==== RECORD EXCERPTS ====

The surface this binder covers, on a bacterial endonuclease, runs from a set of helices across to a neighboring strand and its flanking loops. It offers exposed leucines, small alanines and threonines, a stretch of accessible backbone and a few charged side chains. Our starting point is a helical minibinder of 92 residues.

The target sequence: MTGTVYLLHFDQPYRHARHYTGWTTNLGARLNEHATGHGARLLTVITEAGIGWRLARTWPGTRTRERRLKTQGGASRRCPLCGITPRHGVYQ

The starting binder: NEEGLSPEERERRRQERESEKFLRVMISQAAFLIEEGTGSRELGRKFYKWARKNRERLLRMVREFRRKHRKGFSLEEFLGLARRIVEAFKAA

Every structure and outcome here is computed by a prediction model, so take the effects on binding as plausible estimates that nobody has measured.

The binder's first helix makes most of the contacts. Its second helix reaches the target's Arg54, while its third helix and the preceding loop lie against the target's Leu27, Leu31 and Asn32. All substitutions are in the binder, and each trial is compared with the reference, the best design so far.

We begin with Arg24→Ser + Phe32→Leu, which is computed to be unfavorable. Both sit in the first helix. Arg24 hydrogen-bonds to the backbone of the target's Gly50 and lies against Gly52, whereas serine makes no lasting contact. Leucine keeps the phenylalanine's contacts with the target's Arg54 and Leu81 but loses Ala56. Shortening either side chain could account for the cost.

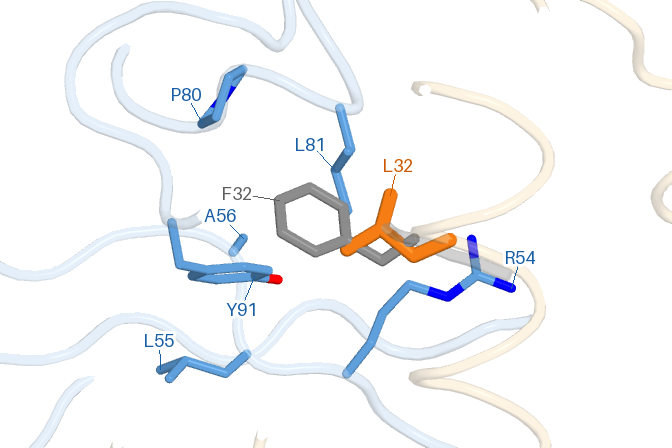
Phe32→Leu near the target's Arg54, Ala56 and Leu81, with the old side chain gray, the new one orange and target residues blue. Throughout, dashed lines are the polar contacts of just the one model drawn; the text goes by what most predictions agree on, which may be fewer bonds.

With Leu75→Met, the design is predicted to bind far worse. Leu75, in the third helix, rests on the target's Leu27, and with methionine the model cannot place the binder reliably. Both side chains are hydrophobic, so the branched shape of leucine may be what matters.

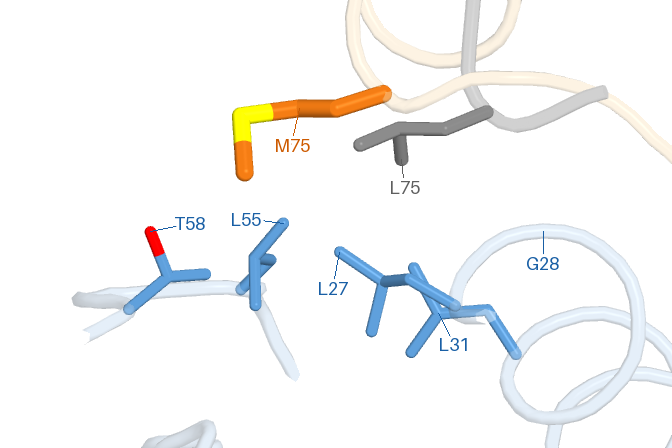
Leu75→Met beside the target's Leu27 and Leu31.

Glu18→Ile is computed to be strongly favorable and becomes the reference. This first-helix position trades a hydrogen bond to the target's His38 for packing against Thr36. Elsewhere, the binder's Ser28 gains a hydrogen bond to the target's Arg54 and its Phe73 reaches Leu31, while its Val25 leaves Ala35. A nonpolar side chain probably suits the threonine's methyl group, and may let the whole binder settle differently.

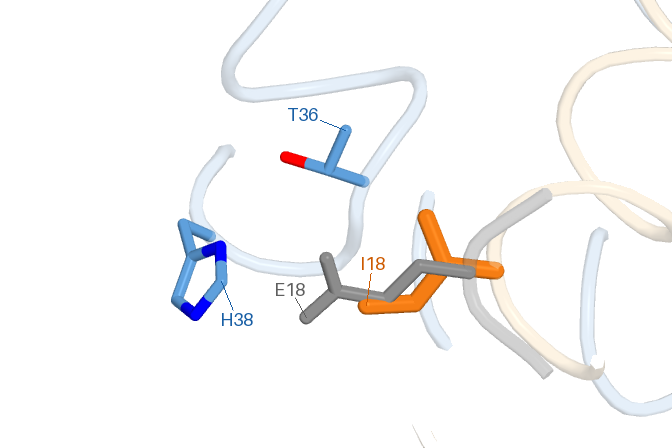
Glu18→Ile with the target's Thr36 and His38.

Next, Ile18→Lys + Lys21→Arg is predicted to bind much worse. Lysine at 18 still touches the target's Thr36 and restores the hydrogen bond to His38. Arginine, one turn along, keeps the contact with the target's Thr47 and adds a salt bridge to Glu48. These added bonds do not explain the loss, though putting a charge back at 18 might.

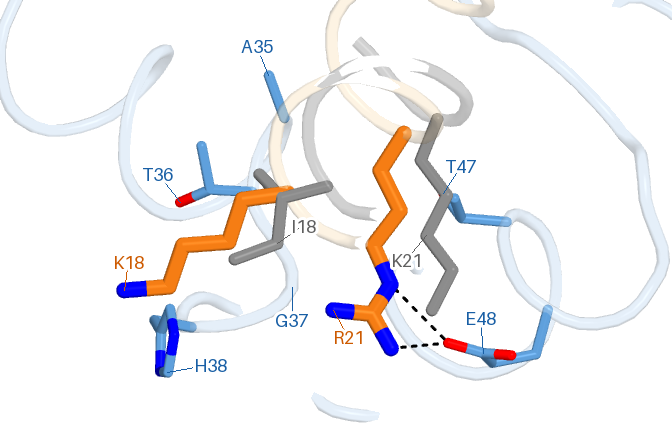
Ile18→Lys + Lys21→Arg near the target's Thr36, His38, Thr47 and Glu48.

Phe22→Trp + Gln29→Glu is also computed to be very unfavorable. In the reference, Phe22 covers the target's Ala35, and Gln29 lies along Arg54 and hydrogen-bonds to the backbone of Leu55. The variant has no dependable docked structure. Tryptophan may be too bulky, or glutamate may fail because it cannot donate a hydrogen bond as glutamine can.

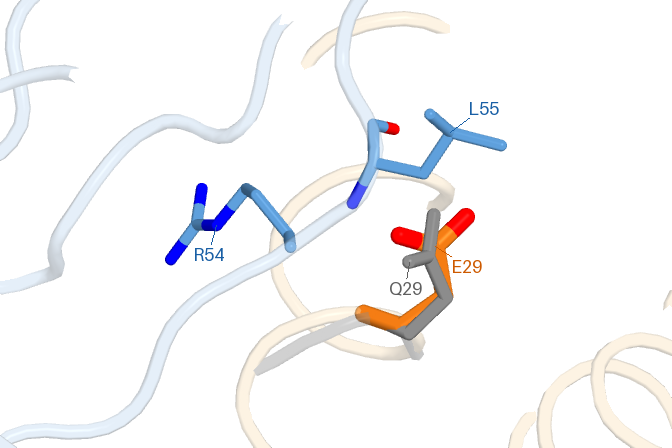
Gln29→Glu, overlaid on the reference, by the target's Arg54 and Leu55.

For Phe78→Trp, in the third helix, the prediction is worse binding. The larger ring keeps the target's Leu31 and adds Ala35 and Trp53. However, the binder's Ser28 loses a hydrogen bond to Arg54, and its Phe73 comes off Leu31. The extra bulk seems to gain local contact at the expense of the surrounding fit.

====

*DESCRIPTION OF THE TASK*. Print the records word for word and exclude any picture they hold.

*EXERCISE ANSWER*.
The surface this binder covers, on a bacterial endonuclease, runs from a set of helices across to a neighboring strand and its flanking loops. It offers exposed leucines, small alanines and threonines, a stretch of accessible backbone and a few charged side chains. Our starting point is a helical minibinder of 92 residues.

The target sequence: MTGTVYLLHFDQPYRHARHYTGWTTNLGARLNEHATGHGARLLTVITEAGIGWRLARTWPGTRTRERRLKTQGGASRRCPLCGITPRHGVYQ

The starting binder: NEEGLSPEERERRRQERESEKFLRVMISQAAFLIEEGTGSRELGRKFYKWARKNRERLLRMVREFRRKHRKGFSLEEFLGLARRIVEAFKAA

Every structure and outcome here is computed by a prediction model, so take the effects on binding as plausible estimates that nobody has measured.

The binder's first helix makes most of the contacts. Its second helix reaches the target's Arg54, while its third helix and the preceding loop lie against the target's Leu27, Leu31 and Asn32. All substitutions are in the binder, and each trial is compared with the reference, the best design so far.

We begin with Arg24→Ser + Phe32→Leu, which is computed to be unfavorable. Both sit in the first helix. Arg24 hydrogen-bonds to the backbone of the target's Gly50 and lies against Gly52, whereas serine makes no lasting contact. Leucine keeps the phenylalanine's contacts with the target's Arg54 and Leu81 but loses Ala56. Shortening either side chain could account for the cost.

Phe32→Leu near the target's Arg54, Ala56 and Leu81, with the old side chain gray, the new one orange and target residues blue. Throughout, dashed lines are the polar contacts of just the one model drawn; the text goes by what most predictions agree on, which may be fewer bonds.

With Leu75→Met, the design is predicted to bind far worse. Leu75, in the third helix, rests on the target's Leu27, and with methionine the model cannot place the binder reliably. Both side chains are hydrophobic, so the branched shape of leucine may be what matters.

Leu75→Met beside the target's Leu27 and Leu31.

Glu18→Ile is computed to be strongly favorable and becomes the reference. This first-helix position trades a hydrogen bond to the target's His38 for packing against Thr36. Elsewhere, the binder's Ser28 gains a hydrogen bond to the target's Arg54 and its Phe73 reaches Leu31, while its Val25 leaves Ala35. A nonpolar side chain probably suits the threonine's methyl group, and may let the whole binder settle differently.

Glu18→Ile with the target's Thr36 and His38.

Next, Ile18→Lys + Lys21→Arg is predicted to bind much worse. Lysine at 18 still touches the target's Thr36 and restores the hydrogen bond to His38. Arginine, one turn along, keeps the contact with the target's Thr47 and adds a salt bridge to Glu48. These added bonds do not explain the loss, though putting a charge back at 18 might.

Ile18→Lys + Lys21→Arg near the target's Thr36, His38, Thr47 and Glu48.

Phe22→Trp + Gln29→Glu is also computed to be very unfavorable. In the reference, Phe22 covers the target's Ala35, and Gln29 lies along Arg54 and hydrogen-bonds to the backbone of Leu55. The variant has no dependable docked structure. Tryptophan may be too bulky, or glutamate may fail because it cannot donate a hydrogen bond as glutamine can.

Gln29→Glu, overlaid on the reference, by the target's Arg54 and Leu55.

For Phe78→Trp, in the third helix, the prediction is worse binding. The larger ring keeps the target's Leu31 and adds Ala35 and Trp53. However, the binder's Ser28 loses a hydrogen bond to Arg54, and its Phe73 comes off Leu31. The extra bulk seems to gain local contact at the expense of the surrounding fit.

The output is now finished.